Whenever I see Art Woolf’s name on the op-ed page, I brace myself for another truly incredible argument from beyond the looking glass. His letter in the Nov. 30 Messenger (cross-posted on Vermont Tiger) once again renders me near speechless. He begins by observing that Vermont dairy farmers are “in a terrible pickle.” Ignoring completely the role that dairy conglomerates and retail giants like Walmart have played in creating this “pickle,” Woolf advances the following argument which barely alludes to the toll his beloved “free market capitalism” has taken on U.S. dairy farmers:
“Prices for their products are way down (in part due to the tremendous reduction in international demand for milk caused by the financial crisis and economic recession) and their costs keep going up. But it is disingenuous for Senator Sanders to suggest that despite being against allowing “guest” workers into the U.S., the predicament of the dairy industry in Vermont and elsewhere is so “desperate” that a guest worker program is needed to provide the farms with workers willing and able to do the manual labor jobs that farmers are unable to fill with local workers.”
He then goes on to state the obvious:
“Agricultural laborer jobs just don’t pay enough to attract Vermonters…”
and that
“If Vermont farmers had to pay a wage high enough to attract Vermonters, their economic plight would be even worse than it is today and even more farms would go out of business.”
That said, Woolf’s interest in the dairy farmers’ plight and any consequent threat to local food security seems to have been spent as he moves quickly to the real meat of his matter; namely, equating small local dairy farmers with financial institutions that benefitted from TARP!
“The question is why Senator Sanders seems to understand this when it comes to farmers and their need for unskilled labor…So it’s OK for unskilled guest workers to work on Vermont farms to help them survive in a competitive market, but not OK for U.S. financial institutions to hire skilled guest workers to help them survive in a competitive market (?)”
This, from a member of the Economics Department at UVM, Vermont’s premier agricultural school, is a real mind-bender. Apart from the obvious incongruity of equating small local food providers with greedy financial giants that have impoverished the nation while claiming huge personal bonuses, Mr. Woolf appears to be asserting a failure on the part of American economic academics such as himself to produce a pool of skilled domestic financial workers to serve at U.S. financial institutions. If this is in fact the case, doesn’t that support one of Senator Sander’s other arguments that we should be committing more resources to raising the standard of living and education of American workers and their families rather than outsourcing jobs and opportunity to the lowest global bidders?
Earth to Professor Woolf: Please do your homework.
Art Woolf didn’t shout warnings to Vermont that the crash was coming. That means he’s not much of a scientist – he doesn’t understand his area of supposed expertise very well.
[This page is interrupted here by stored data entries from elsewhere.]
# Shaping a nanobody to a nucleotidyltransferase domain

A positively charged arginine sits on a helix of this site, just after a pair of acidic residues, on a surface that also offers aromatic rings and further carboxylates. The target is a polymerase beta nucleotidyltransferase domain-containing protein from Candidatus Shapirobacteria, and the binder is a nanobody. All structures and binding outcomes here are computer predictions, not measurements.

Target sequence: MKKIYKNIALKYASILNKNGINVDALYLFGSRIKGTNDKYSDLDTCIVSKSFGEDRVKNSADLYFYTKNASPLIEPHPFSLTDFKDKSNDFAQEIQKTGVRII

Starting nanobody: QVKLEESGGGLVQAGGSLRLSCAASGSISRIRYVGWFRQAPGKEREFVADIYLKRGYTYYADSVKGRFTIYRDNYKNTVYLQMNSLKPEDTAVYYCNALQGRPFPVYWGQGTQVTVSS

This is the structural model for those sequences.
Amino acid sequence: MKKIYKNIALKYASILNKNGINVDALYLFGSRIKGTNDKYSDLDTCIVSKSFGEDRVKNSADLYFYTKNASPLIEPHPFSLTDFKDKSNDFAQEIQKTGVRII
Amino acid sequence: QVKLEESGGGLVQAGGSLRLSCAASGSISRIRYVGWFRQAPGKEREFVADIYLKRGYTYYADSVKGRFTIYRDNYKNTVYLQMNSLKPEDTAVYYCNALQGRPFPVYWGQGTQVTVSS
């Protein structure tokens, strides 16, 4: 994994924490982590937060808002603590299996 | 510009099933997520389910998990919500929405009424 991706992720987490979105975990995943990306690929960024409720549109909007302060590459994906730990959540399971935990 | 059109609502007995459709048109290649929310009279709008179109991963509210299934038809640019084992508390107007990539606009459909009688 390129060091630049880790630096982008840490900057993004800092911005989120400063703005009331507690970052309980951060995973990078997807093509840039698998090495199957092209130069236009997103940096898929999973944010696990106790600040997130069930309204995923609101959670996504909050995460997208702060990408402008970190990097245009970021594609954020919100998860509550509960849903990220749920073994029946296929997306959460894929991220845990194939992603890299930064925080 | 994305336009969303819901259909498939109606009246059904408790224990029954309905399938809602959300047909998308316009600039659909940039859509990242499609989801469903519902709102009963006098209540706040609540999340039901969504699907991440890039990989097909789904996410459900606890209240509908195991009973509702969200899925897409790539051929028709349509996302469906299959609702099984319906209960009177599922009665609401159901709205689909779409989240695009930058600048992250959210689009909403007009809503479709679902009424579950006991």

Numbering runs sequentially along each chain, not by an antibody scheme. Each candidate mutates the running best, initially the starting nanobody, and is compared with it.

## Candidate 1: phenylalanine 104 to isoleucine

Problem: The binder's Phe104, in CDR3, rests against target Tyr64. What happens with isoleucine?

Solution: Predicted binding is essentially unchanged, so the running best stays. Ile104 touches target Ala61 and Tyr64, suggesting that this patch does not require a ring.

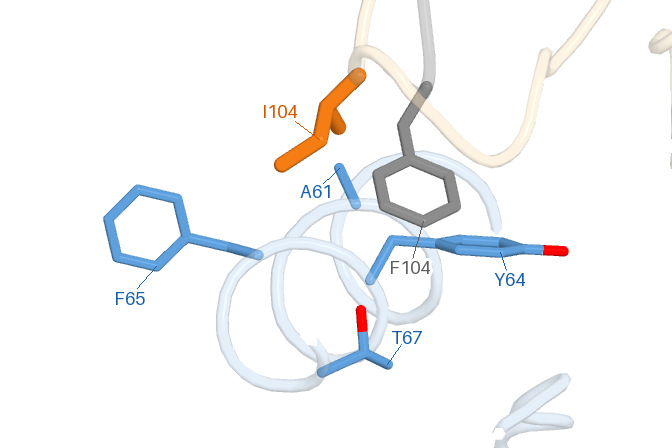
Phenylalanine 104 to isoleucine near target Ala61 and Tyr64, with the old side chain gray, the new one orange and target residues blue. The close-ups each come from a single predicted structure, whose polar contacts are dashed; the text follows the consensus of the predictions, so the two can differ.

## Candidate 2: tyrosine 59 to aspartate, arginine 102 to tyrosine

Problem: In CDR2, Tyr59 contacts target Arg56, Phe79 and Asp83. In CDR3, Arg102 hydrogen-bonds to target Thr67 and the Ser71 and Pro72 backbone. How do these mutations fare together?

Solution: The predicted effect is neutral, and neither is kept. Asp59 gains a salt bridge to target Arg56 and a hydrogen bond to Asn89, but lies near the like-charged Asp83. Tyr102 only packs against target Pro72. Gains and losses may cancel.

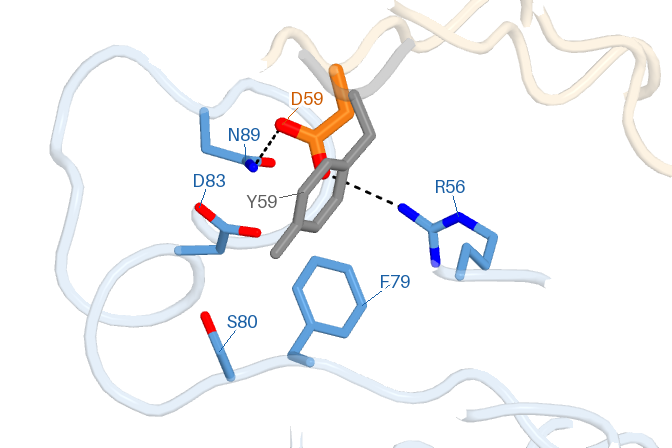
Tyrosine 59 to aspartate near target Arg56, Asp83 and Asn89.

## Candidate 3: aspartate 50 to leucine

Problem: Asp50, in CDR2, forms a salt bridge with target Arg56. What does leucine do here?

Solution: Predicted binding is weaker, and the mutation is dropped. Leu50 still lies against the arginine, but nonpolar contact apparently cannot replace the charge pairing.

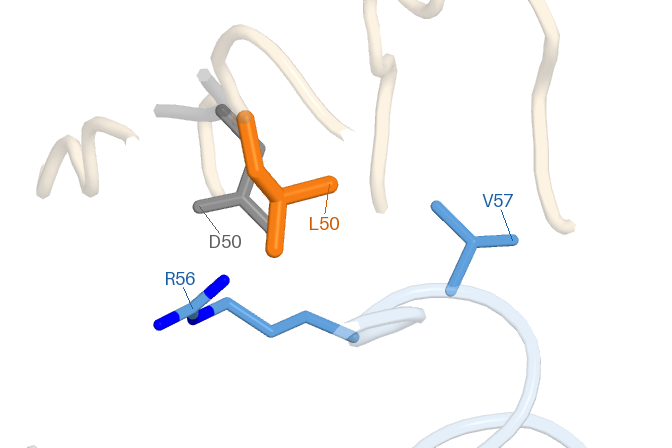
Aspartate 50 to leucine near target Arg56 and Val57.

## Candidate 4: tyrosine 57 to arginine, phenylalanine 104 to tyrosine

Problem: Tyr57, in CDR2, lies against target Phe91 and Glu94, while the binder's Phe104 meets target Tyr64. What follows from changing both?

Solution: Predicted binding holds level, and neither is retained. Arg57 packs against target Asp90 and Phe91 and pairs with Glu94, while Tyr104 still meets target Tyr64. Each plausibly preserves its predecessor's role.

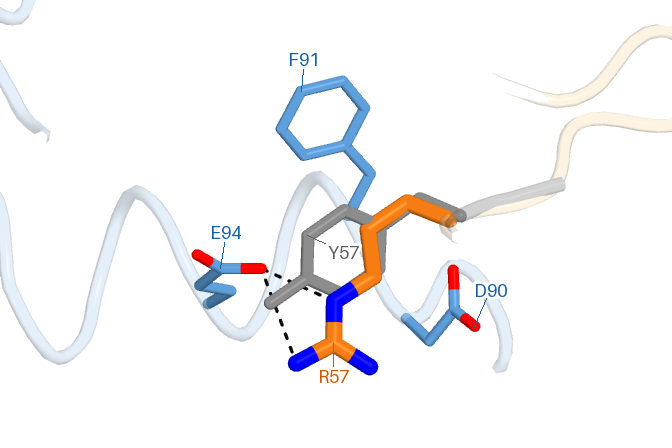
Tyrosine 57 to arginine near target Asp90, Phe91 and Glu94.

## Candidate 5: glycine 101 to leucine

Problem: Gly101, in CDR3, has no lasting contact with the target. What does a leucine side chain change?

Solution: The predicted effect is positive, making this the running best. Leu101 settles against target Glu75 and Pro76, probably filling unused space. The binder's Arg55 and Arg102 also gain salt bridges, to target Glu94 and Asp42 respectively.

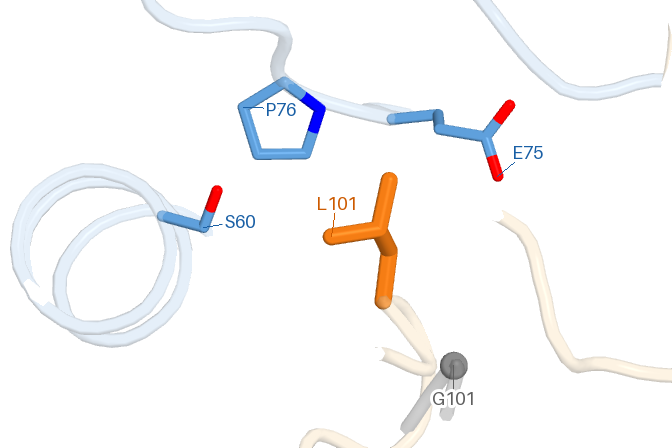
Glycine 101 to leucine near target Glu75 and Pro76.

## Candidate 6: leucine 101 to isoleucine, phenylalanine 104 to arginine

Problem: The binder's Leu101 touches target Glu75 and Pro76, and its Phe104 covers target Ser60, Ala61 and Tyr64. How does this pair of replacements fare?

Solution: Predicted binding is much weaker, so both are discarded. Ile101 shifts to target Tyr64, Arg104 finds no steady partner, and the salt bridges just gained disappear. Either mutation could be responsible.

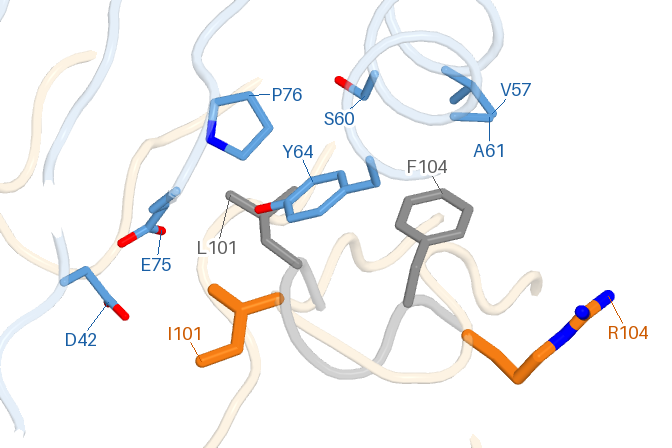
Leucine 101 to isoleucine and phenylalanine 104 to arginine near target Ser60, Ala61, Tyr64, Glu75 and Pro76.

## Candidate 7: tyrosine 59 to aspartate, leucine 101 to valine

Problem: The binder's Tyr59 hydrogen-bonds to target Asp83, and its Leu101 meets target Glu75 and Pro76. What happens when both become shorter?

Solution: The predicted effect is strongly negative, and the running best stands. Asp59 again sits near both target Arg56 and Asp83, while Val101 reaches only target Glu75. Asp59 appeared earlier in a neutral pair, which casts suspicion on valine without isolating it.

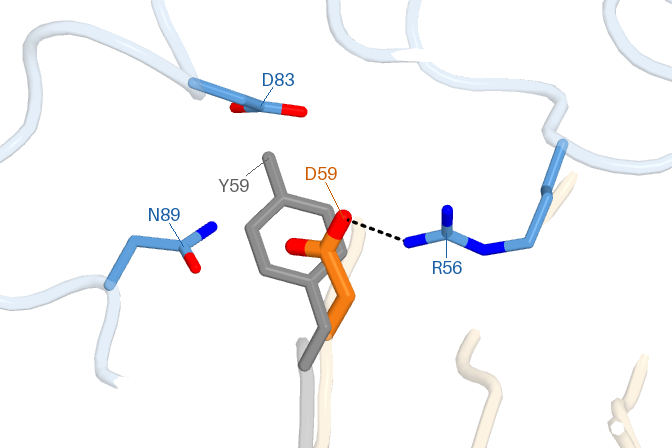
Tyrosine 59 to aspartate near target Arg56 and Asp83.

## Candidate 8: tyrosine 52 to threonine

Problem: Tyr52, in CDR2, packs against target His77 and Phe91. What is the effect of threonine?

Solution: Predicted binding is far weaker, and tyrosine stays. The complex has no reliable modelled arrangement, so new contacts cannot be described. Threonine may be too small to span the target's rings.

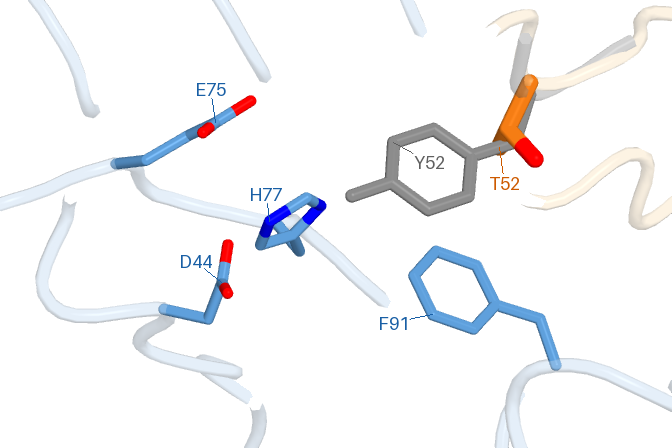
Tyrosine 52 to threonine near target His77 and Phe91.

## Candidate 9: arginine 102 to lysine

Woolf has always begun his arguments with free market theory, and then applied those theories to situations that are not free market.
His life is dedicated to kissing up to the economic powers that be, and bending truth to fit those powers.
I buy all my milk, 4 gallons a week over in New Hampshire for $2 a gallon. The freaking capitalists at the local country store charge $5.50 per gallon! I hope Bernie’s enlightened economic theory will force these bourgeois oppressors to sell it to me for a ‘fair’ price.